Required action: Which lines in the records below contain the word "bonds"? Return each of them.

Input material:
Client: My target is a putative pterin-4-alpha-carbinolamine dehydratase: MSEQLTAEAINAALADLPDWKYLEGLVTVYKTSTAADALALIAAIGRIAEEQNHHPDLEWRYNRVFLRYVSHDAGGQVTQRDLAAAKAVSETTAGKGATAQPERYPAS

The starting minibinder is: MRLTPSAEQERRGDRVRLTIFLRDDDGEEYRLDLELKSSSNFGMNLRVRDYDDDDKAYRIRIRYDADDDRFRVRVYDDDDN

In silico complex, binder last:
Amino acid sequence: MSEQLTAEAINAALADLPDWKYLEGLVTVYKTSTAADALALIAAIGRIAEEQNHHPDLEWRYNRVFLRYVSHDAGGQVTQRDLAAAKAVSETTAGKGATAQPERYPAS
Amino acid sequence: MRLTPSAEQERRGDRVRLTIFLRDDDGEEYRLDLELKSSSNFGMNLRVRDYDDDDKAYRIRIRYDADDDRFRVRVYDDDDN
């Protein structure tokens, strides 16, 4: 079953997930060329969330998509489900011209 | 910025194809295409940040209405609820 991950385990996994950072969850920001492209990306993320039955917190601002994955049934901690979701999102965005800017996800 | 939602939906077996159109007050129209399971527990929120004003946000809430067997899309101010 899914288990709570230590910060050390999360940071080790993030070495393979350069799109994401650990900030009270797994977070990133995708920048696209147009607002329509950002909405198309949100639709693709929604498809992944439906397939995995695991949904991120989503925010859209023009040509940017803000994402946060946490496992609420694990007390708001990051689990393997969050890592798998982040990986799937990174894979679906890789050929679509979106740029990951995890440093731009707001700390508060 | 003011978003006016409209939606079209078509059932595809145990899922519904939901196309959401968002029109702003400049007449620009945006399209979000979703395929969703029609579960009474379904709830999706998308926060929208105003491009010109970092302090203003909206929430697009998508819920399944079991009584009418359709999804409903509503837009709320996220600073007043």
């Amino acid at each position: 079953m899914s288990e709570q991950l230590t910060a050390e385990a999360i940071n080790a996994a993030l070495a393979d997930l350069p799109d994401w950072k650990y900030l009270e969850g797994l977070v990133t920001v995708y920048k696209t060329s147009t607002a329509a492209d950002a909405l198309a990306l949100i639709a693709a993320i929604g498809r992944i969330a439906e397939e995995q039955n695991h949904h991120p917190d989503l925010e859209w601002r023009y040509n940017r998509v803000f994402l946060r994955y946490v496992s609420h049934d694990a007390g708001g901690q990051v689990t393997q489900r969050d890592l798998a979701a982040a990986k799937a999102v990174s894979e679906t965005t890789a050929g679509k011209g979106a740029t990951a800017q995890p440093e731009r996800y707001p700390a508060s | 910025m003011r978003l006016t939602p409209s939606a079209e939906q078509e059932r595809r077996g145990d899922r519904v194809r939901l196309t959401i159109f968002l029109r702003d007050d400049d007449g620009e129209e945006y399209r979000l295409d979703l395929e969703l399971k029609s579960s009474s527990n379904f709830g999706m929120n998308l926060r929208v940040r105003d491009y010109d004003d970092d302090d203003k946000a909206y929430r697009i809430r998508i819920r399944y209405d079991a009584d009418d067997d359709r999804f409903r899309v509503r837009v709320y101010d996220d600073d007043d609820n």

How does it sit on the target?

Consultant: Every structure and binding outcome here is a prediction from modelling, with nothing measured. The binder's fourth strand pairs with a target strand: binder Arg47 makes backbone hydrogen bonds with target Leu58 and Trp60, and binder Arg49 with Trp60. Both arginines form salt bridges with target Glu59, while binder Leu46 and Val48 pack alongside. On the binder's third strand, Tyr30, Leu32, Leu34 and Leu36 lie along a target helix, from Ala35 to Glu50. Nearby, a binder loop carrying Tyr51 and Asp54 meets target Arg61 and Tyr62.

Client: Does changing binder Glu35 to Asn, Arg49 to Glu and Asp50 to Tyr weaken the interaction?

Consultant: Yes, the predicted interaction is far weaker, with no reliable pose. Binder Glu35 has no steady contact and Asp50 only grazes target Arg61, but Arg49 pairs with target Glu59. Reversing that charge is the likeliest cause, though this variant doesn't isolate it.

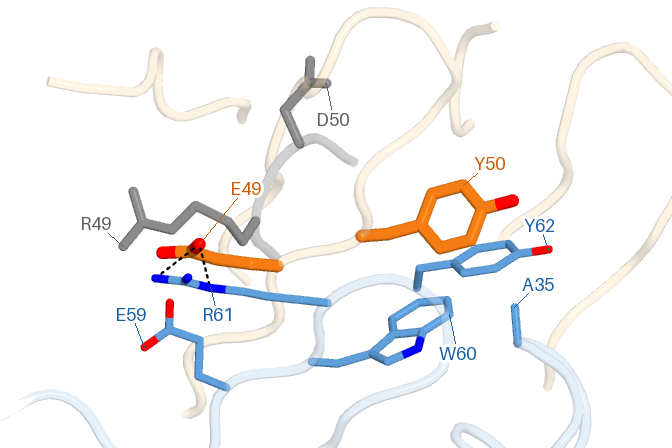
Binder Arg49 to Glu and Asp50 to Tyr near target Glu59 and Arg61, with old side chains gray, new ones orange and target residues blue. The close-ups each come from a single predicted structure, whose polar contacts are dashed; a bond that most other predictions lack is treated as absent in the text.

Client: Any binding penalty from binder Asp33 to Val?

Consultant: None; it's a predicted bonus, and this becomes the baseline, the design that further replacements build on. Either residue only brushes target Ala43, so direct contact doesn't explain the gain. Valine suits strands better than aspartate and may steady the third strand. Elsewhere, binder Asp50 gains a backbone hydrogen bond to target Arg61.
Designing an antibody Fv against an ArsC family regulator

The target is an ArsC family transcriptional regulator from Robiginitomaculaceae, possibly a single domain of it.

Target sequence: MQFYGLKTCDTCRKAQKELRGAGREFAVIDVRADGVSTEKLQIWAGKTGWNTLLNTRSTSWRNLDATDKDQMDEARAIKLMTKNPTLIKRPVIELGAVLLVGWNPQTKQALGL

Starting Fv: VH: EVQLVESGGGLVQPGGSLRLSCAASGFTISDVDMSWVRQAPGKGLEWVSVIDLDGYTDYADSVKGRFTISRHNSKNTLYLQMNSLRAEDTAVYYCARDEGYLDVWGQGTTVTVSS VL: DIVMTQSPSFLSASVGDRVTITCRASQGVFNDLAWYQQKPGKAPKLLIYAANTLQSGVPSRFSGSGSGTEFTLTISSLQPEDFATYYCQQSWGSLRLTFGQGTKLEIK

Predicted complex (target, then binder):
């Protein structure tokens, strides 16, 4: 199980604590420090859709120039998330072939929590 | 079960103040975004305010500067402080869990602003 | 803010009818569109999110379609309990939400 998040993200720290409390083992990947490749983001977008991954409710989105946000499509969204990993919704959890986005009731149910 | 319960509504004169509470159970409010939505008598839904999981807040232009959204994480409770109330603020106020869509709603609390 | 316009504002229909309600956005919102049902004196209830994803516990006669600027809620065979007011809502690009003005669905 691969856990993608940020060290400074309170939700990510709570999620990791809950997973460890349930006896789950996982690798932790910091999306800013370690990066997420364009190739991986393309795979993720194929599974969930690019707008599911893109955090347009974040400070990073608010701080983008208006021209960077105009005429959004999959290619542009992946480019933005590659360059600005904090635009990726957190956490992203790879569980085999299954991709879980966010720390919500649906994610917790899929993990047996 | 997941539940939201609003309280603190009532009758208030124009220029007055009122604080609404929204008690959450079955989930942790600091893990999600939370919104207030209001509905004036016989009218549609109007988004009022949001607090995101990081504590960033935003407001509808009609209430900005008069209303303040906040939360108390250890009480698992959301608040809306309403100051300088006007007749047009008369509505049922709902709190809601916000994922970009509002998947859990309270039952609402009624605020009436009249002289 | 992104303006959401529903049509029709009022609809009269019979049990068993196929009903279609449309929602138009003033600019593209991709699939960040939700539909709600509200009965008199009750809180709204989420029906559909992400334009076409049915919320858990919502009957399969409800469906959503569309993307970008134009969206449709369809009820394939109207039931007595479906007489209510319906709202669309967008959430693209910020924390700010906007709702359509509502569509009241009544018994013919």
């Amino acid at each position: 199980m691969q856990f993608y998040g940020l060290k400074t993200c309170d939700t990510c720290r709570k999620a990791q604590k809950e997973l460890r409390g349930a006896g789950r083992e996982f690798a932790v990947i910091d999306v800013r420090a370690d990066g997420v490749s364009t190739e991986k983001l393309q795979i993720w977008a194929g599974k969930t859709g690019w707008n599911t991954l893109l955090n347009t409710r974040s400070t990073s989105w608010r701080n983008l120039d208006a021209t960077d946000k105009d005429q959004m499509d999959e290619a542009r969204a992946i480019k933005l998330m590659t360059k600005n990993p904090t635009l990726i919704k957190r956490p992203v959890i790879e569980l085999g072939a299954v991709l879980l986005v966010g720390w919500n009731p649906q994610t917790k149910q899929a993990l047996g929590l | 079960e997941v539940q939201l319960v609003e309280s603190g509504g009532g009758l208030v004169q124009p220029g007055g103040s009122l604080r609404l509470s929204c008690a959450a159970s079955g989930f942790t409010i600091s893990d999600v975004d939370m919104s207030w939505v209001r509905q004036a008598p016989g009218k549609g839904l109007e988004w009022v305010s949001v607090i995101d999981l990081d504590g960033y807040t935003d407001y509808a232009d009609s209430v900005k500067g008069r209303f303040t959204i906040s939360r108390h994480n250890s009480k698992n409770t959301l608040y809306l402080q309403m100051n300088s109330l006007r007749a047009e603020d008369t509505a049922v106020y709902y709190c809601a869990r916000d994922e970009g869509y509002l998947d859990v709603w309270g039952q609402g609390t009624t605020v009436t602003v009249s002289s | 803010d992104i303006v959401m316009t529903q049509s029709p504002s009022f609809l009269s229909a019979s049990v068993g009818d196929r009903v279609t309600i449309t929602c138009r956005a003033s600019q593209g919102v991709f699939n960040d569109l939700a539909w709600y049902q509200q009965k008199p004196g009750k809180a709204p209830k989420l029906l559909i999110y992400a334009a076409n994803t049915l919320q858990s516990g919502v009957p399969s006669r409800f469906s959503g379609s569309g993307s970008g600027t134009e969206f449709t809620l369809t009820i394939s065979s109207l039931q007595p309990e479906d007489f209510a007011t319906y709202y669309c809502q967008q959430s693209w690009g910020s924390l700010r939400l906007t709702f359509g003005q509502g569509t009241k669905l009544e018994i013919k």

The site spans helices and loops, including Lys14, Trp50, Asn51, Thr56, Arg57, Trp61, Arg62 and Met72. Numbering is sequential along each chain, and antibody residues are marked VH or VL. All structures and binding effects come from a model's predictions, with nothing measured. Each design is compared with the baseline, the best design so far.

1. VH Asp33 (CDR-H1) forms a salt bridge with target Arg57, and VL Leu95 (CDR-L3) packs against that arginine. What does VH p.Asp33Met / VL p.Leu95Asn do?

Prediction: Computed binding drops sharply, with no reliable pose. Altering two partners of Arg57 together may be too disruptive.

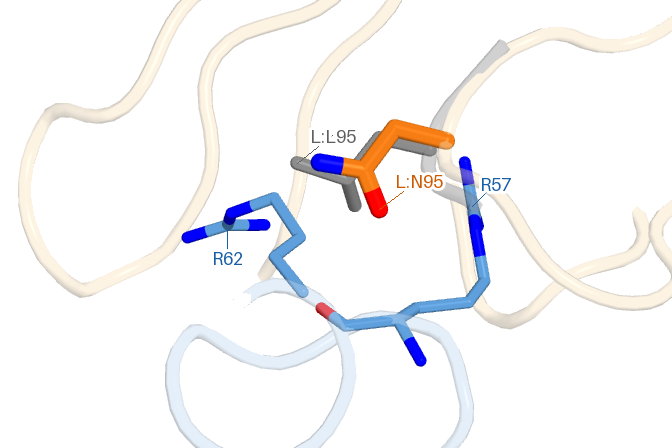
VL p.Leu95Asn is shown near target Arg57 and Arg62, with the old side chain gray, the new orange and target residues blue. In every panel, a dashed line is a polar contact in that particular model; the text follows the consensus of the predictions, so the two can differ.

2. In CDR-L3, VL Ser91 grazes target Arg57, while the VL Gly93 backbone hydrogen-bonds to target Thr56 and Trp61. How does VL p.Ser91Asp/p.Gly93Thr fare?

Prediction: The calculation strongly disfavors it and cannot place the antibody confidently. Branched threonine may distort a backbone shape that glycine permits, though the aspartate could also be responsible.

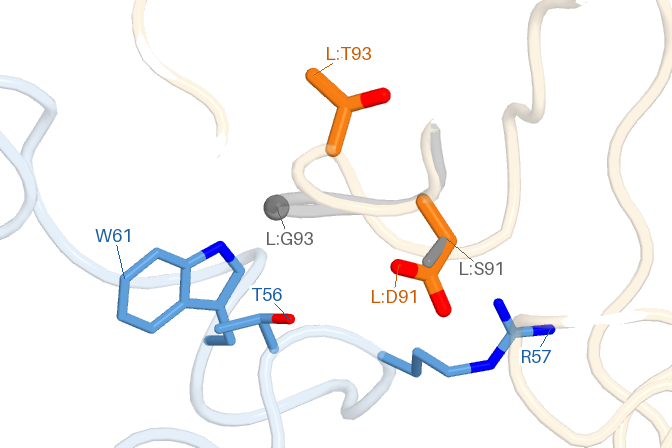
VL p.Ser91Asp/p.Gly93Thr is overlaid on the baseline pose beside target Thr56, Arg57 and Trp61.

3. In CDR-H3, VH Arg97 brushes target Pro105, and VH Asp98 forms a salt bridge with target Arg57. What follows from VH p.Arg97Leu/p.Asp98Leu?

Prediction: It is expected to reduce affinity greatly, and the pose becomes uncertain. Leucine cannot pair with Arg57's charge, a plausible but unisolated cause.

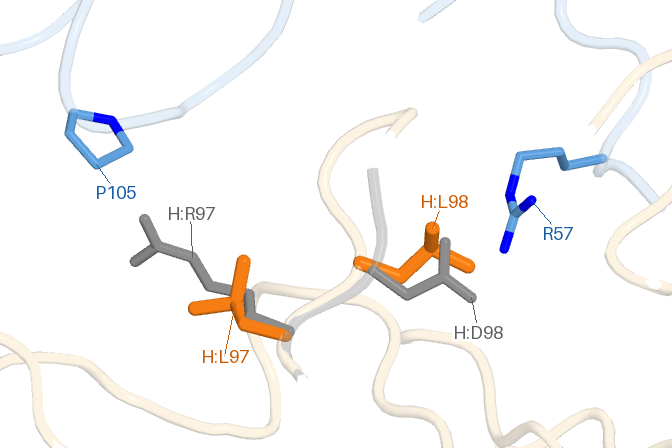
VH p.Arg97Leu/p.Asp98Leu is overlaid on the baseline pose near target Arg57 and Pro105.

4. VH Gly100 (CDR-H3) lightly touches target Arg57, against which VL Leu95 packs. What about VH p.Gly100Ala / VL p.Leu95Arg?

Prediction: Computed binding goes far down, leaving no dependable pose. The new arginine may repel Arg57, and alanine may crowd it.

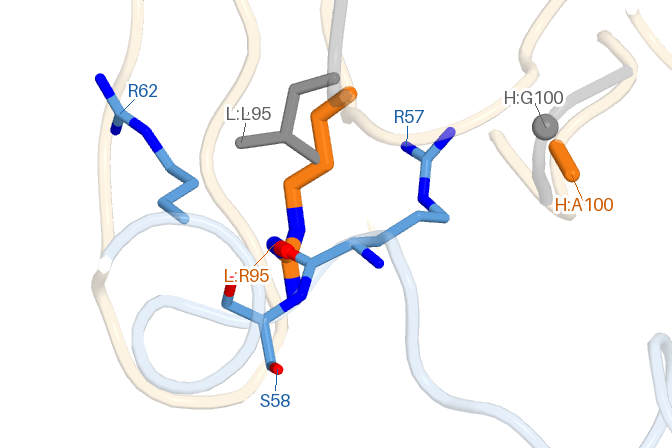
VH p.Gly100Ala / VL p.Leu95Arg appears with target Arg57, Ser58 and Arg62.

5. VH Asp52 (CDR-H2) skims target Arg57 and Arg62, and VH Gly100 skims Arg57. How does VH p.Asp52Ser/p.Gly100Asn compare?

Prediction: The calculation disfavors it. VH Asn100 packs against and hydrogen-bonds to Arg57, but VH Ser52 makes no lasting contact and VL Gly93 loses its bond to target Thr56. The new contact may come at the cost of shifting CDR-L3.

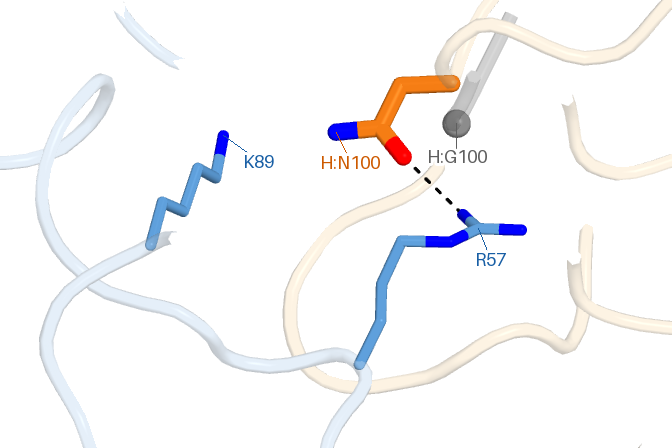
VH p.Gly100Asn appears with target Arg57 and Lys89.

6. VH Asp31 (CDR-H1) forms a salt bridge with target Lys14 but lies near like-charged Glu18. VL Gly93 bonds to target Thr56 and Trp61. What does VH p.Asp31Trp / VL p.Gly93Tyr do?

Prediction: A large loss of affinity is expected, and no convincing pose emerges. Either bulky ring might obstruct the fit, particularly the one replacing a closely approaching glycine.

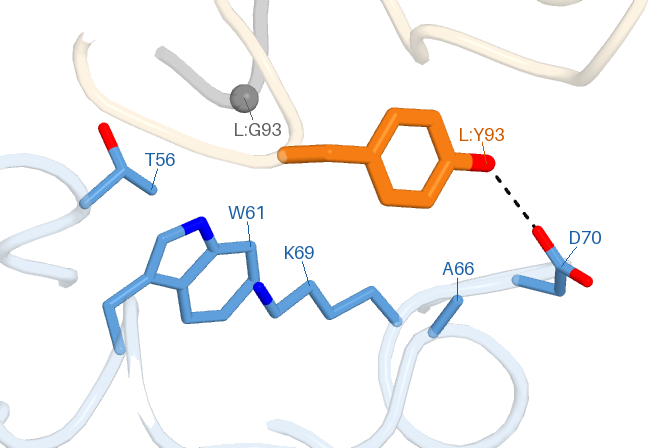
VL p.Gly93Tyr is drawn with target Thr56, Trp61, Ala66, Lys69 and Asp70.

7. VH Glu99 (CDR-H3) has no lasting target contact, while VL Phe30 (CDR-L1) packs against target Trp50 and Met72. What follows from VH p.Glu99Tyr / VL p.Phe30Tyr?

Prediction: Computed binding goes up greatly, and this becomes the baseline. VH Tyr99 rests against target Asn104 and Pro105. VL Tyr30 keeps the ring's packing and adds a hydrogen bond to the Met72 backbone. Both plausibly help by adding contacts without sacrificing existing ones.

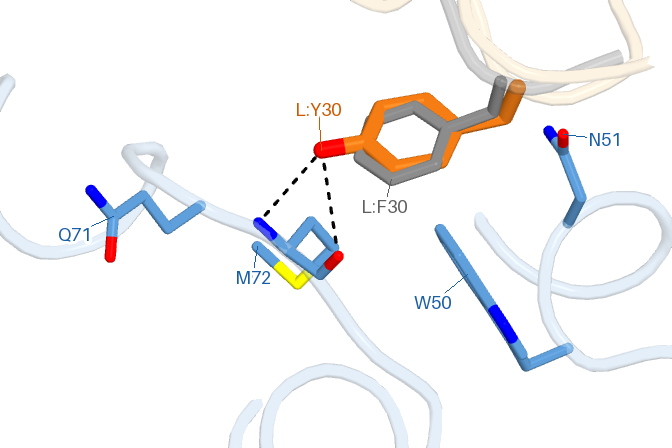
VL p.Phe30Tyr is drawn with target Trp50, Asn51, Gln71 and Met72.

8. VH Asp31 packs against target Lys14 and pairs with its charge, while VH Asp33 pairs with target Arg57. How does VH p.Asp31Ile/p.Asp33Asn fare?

Completed task:
Consultant: Every structure and binding outcome here is a prediction from modelling, with nothing measured. The binder's fourth strand pairs with a target strand: binder Arg47 makes backbone hydrogen bonds with target Leu58 and Trp60, and binder Arg49 with Trp60. Both arginines form salt bridges with target Glu59, while binder Leu46 and Val48 pack alongside. On the binder's third strand, Tyr30, Leu32, Leu34 and Leu36 lie along a target helix, from Ala35 to Glu50. Nearby, a binder loop carrying Tyr51 and Asp54 meets target Arg61 and Tyr62.
2. In CDR-L3, VL Ser91 grazes target Arg57, while the VL Gly93 backbone hydrogen-bonds to target Thr56 and Trp61. How does VL p.Ser91Asp/p.Gly93Thr fare?
Prediction: The calculation disfavors it. VH Asn100 packs against and hydrogen-bonds to Arg57, but VH Ser52 makes no lasting contact and VL Gly93 loses its bond to target Thr56. The new contact may come at the cost of shifting CDR-L3.
6. VH Asp31 (CDR-H1) forms a salt bridge with target Lys14 but lies near like-charged Glu18. VL Gly93 bonds to target Thr56 and Trp61. What does VH p.Asp31Trp / VL p.Gly93Tyr do?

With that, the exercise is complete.